Why Your IoT Cloud Bill Is About to Change Shape — And What to Do About It
Something interesting is happening inside the companies that make physical things — the industrial firms, the fleet operators, the smart building managers, the manufacturers running IoT platforms at scale. They’re all quietly becoming AI companies. Not because they want to be. Because the economics are forcing their hand.
A recent analysis by Andreessen Horowitz, based on spending data from over 200,000 companies, revealed that AI application spend is surging — and it’s no longer confined to software startups in San Francisco. The top 50 AI applications by enterprise spend now include everything from creative tools and coding platforms to compliance automation and accounting software. The pattern is clear: AI is moving from experimental side project to core operational cost.
For anyone working in IoT and industrial technology, this shift has a very specific implication: the cloud bill is changing shape. And if you’re not paying attention, it’s going to catch you off guard.
IoT Was Already Cloud-Heavy. AI Makes It Worse.
IoT platforms have always been cloud-dependent. Sensor data flows into Azure IoT Hub, AWS IoT Core, or Google Cloud IoT — where it gets stored, processed, and analysed. That’s been the architecture for a decade. But the workloads running on top of that data are changing fast.
Predictive maintenance models that used to run on simple threshold logic are being replaced by machine learning pipelines that need GPU compute for training. Anomaly detection across thousands of sensors is moving from rule-based alerting to AI-driven pattern recognition. Natural language interfaces are being layered on top of industrial dashboards so that operations managers can query their data conversationally instead of writing SQL. Every one of these upgrades adds AI inference costs on top of existing IoT infrastructure costs.
The a16z data backs this up. Nearly 70% of the top AI applications they tracked can be adopted by individuals and brought into teams without enterprise procurement — meaning AI tools are spreading through organisations bottom-up, often without centralised budget oversight. In IoT-heavy companies, this means engineers, data scientists, and even field technicians are spinning up AI workloads that nobody in finance is tracking until the invoice arrives.
The Hidden Problem: Over-Provisioned Cloud Commitments
Here’s the part that doesn’t get enough attention. Many IoT and industrial technology companies signed cloud commitments — reserved instances, enterprise agreements, or startup credits — based on projections that assumed their workloads would grow in a certain way. Then AI happened, and everything shifted.
Some teams moved workloads to a different provider that offered better AI services. Others consolidated platforms and ended up with surplus capacity on their original cloud contract. Startups that received large Azure or AWS grants through accelerator programmes pivoted their product and never consumed the credits. The result is a growing pool of unused cloud capacity sitting on balance sheets, quietly expiring.
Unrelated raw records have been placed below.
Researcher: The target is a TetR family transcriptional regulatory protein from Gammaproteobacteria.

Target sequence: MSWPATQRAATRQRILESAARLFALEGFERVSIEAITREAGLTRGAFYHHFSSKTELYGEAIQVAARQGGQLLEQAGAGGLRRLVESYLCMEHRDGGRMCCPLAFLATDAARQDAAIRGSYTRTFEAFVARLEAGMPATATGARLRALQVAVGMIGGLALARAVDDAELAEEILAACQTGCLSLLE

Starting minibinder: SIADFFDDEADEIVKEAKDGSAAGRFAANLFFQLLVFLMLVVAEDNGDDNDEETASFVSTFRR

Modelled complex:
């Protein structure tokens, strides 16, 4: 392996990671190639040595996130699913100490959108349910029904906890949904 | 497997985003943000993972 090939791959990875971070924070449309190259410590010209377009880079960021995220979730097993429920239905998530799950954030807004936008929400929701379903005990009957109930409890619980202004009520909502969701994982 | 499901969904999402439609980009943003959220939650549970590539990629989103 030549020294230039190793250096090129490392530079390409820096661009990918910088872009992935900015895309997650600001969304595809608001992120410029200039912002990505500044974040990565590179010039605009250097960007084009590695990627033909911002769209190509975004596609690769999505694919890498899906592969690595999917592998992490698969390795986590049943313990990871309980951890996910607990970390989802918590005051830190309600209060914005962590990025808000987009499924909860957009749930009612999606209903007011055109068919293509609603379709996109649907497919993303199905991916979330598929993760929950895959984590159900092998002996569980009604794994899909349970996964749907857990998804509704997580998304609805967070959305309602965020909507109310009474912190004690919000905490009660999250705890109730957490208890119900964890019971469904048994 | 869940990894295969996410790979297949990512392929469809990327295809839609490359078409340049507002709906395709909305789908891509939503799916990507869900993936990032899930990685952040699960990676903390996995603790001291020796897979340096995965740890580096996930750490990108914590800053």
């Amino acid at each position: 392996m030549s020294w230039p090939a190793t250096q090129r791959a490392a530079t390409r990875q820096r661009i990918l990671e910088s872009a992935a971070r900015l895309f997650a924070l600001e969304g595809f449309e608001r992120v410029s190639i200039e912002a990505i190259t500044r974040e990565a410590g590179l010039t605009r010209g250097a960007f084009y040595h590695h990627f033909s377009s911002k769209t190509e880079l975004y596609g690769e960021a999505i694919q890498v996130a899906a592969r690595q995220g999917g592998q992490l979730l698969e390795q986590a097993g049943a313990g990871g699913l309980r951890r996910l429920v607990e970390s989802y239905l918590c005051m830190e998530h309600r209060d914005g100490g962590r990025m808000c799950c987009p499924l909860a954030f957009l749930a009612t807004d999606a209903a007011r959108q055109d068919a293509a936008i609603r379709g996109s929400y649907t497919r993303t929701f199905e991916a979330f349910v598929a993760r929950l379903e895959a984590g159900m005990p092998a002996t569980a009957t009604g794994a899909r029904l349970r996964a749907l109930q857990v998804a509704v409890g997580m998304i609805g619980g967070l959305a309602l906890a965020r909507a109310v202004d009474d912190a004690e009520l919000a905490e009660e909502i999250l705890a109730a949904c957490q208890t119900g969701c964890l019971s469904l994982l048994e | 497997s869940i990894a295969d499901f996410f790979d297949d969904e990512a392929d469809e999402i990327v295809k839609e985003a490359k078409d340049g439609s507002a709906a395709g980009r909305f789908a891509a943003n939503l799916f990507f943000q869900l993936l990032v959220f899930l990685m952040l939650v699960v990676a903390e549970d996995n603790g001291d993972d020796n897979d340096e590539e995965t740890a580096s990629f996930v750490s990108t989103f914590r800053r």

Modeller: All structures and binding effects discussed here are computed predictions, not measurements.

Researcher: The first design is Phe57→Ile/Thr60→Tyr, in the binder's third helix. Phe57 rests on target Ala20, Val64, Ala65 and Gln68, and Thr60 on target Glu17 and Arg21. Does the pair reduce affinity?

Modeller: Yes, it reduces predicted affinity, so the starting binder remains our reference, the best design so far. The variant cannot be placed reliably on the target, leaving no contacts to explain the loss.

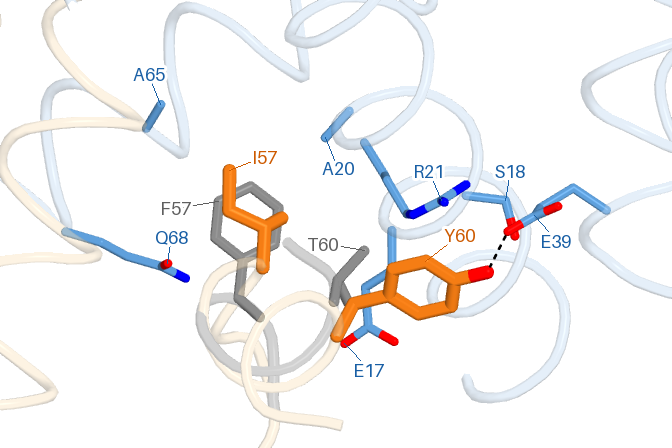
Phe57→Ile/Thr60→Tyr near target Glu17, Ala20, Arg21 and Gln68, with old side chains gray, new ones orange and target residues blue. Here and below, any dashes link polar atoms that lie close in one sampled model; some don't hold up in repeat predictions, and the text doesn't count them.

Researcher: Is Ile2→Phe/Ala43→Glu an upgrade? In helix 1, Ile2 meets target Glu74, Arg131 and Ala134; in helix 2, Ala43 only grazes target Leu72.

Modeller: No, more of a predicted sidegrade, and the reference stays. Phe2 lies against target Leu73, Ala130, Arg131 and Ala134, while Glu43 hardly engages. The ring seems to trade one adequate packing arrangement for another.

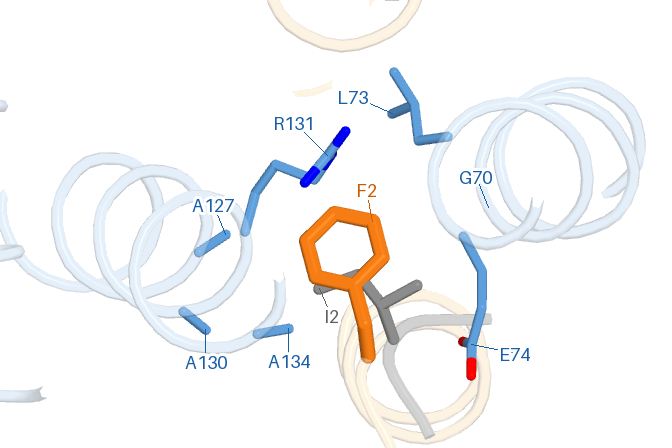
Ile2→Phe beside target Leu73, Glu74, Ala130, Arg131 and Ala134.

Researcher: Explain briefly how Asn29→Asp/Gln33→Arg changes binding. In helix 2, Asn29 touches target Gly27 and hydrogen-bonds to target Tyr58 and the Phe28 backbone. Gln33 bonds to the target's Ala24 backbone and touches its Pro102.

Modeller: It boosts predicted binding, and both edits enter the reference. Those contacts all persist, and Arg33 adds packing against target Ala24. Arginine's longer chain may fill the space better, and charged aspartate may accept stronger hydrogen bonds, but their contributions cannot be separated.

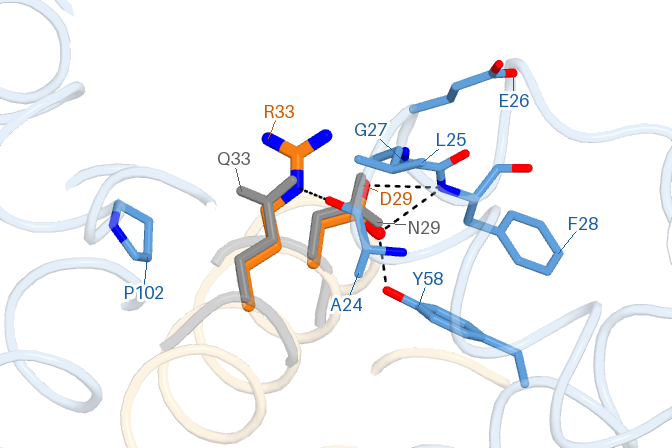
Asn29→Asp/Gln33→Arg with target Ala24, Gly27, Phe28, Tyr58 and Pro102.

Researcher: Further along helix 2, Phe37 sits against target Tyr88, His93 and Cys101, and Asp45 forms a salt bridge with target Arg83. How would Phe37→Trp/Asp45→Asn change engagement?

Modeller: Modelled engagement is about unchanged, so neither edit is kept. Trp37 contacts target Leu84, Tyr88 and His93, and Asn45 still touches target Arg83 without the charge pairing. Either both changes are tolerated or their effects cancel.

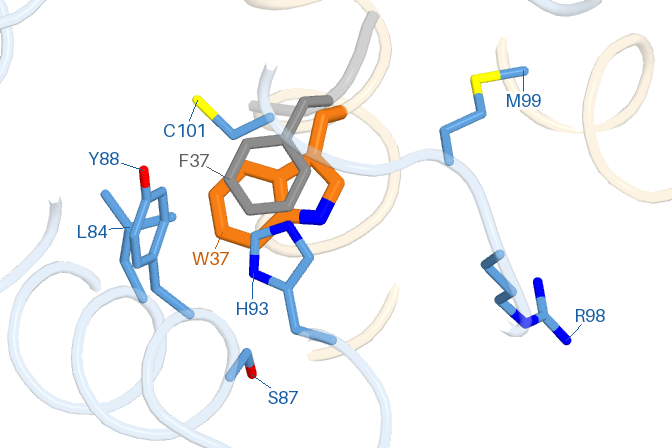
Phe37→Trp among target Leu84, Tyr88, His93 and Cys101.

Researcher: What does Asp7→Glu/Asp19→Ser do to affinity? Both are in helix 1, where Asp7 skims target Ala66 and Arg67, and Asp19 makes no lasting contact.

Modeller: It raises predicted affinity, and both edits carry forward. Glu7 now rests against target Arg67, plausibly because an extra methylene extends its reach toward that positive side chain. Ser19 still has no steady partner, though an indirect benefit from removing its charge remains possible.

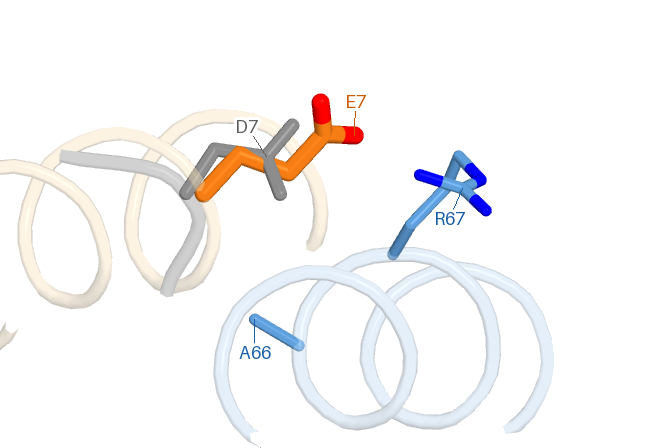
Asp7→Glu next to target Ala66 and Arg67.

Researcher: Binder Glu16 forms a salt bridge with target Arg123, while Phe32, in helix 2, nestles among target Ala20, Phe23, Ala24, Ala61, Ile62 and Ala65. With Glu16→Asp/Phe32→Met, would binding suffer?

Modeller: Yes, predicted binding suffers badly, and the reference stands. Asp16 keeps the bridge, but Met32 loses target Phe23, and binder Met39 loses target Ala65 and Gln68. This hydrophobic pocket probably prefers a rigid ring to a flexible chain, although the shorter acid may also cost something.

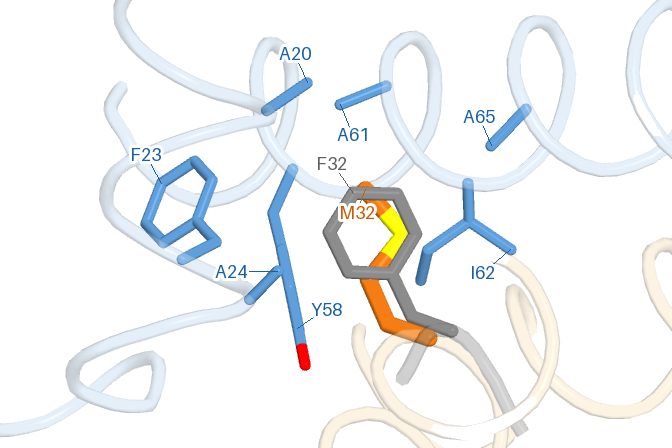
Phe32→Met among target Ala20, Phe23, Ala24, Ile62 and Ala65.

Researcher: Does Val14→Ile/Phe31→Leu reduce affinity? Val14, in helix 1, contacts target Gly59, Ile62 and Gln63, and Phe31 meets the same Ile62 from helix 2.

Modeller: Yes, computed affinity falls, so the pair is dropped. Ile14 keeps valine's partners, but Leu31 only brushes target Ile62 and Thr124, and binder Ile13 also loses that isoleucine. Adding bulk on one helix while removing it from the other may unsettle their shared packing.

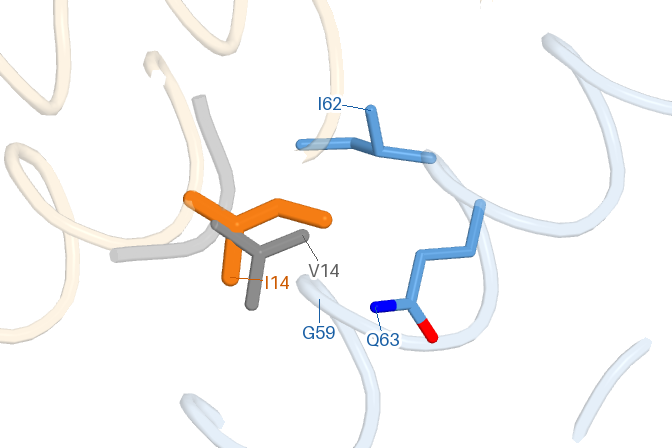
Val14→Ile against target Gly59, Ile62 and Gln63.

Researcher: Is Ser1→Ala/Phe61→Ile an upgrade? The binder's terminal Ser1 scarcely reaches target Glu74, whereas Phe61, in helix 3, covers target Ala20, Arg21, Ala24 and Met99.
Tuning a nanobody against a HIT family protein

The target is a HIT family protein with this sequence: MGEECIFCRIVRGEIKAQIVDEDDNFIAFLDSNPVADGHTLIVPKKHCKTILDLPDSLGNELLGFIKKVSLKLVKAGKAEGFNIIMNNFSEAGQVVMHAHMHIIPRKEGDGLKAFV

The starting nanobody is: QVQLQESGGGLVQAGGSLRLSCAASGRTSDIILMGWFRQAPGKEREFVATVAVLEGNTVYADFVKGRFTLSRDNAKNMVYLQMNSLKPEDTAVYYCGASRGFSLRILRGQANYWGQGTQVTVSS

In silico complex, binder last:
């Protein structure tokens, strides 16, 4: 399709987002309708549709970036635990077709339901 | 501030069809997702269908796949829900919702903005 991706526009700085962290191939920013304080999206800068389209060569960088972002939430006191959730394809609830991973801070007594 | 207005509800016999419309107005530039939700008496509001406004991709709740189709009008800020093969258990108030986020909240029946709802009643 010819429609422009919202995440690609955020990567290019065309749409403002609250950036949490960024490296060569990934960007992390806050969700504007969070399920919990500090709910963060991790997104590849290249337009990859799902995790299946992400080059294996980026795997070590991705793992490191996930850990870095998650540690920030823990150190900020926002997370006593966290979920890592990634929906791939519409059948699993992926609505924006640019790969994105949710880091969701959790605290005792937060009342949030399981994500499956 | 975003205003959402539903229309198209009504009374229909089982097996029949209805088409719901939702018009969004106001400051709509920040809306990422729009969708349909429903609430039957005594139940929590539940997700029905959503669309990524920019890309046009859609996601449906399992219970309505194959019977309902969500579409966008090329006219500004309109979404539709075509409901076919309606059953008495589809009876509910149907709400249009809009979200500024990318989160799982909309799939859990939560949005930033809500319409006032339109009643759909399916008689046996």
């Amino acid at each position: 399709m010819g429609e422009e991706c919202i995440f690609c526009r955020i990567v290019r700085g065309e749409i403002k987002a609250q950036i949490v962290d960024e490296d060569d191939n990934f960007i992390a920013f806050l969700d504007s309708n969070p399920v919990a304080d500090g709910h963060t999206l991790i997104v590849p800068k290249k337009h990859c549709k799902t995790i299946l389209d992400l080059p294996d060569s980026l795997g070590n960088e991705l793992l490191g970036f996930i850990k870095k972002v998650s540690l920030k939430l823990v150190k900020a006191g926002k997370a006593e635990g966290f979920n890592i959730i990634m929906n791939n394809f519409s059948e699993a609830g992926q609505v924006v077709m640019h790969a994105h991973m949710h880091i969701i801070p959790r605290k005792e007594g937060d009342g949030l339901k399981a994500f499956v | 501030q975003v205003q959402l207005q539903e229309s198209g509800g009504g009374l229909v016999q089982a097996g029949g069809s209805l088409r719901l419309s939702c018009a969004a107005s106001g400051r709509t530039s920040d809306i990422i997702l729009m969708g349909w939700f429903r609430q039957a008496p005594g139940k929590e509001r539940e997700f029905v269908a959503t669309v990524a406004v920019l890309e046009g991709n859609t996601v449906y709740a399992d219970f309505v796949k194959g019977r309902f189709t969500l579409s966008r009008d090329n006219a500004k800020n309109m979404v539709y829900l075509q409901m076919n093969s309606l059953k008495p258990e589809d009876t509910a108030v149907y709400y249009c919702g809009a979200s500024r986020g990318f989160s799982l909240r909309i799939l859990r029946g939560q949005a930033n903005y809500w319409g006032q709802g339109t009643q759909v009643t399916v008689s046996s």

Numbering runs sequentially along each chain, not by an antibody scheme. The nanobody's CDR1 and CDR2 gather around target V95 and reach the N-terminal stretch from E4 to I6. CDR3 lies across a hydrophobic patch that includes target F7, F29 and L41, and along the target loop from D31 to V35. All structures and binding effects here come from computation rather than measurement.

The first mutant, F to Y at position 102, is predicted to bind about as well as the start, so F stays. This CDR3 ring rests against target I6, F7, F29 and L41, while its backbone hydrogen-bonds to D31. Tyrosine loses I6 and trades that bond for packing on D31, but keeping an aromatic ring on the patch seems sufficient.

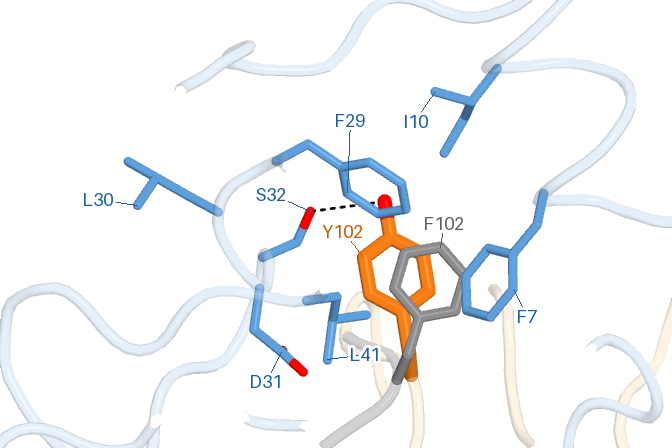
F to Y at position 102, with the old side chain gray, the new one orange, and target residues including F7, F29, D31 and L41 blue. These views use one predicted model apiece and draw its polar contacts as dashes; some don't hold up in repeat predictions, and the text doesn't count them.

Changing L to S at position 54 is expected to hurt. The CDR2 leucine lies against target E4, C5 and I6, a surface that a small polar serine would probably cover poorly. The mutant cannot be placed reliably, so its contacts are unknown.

If your organisation has unused Azure capacity — whether from a startup grant, an enterprise agreement you’ve outgrown, or credits from a programme you no longer participate in — you can sell Azure credits through brokers who match sellers with buyers looking for discounted cloud capacity. It’s a straightforward way to recover cash from credits that would otherwise expire worthless. Given how fast cloud strategies are shifting right now, this is worth checking at least quarterly.
What Smart IoT Companies Are Doing Differently
The companies handling this transition well share a few common practices. First, they’re separating IoT infrastructure costs from AI inference costs in their cloud budgets — treating them as distinct line items with different growth trajectories and different optimisation levers. IoT data ingestion and storage is predictable. AI inference is not.
Second, they’re pushing inference to the edge wherever possible. Running an anomaly detection model on a gateway device at the factory floor costs a fraction of running it in the cloud — and it’s faster. Edge AI is not new, but the economic pressure from rising cloud inference costs is making it a financial necessity rather than a technical preference.
Third, they’re auditing their cloud commitments regularly. The days of signing a three-year cloud deal and forgetting about it are over. When your workload mix is changing every quarter — more AI, less traditional compute, different providers for different tasks — your cloud procurement strategy needs to be equally dynamic.
The Takeaway for IoT and Industrial Tech
AI spend is now a core infrastructure cost, not a research experiment. If you’re running IoT at scale, your cloud bill is going to look fundamentally different 12 months from now. Separate your IoT and AI budgets, push inference to the edge where you can, and don’t let unused cloud credits expire on the books. The companies that manage this transition proactively will have a structural cost advantage over those that don’t.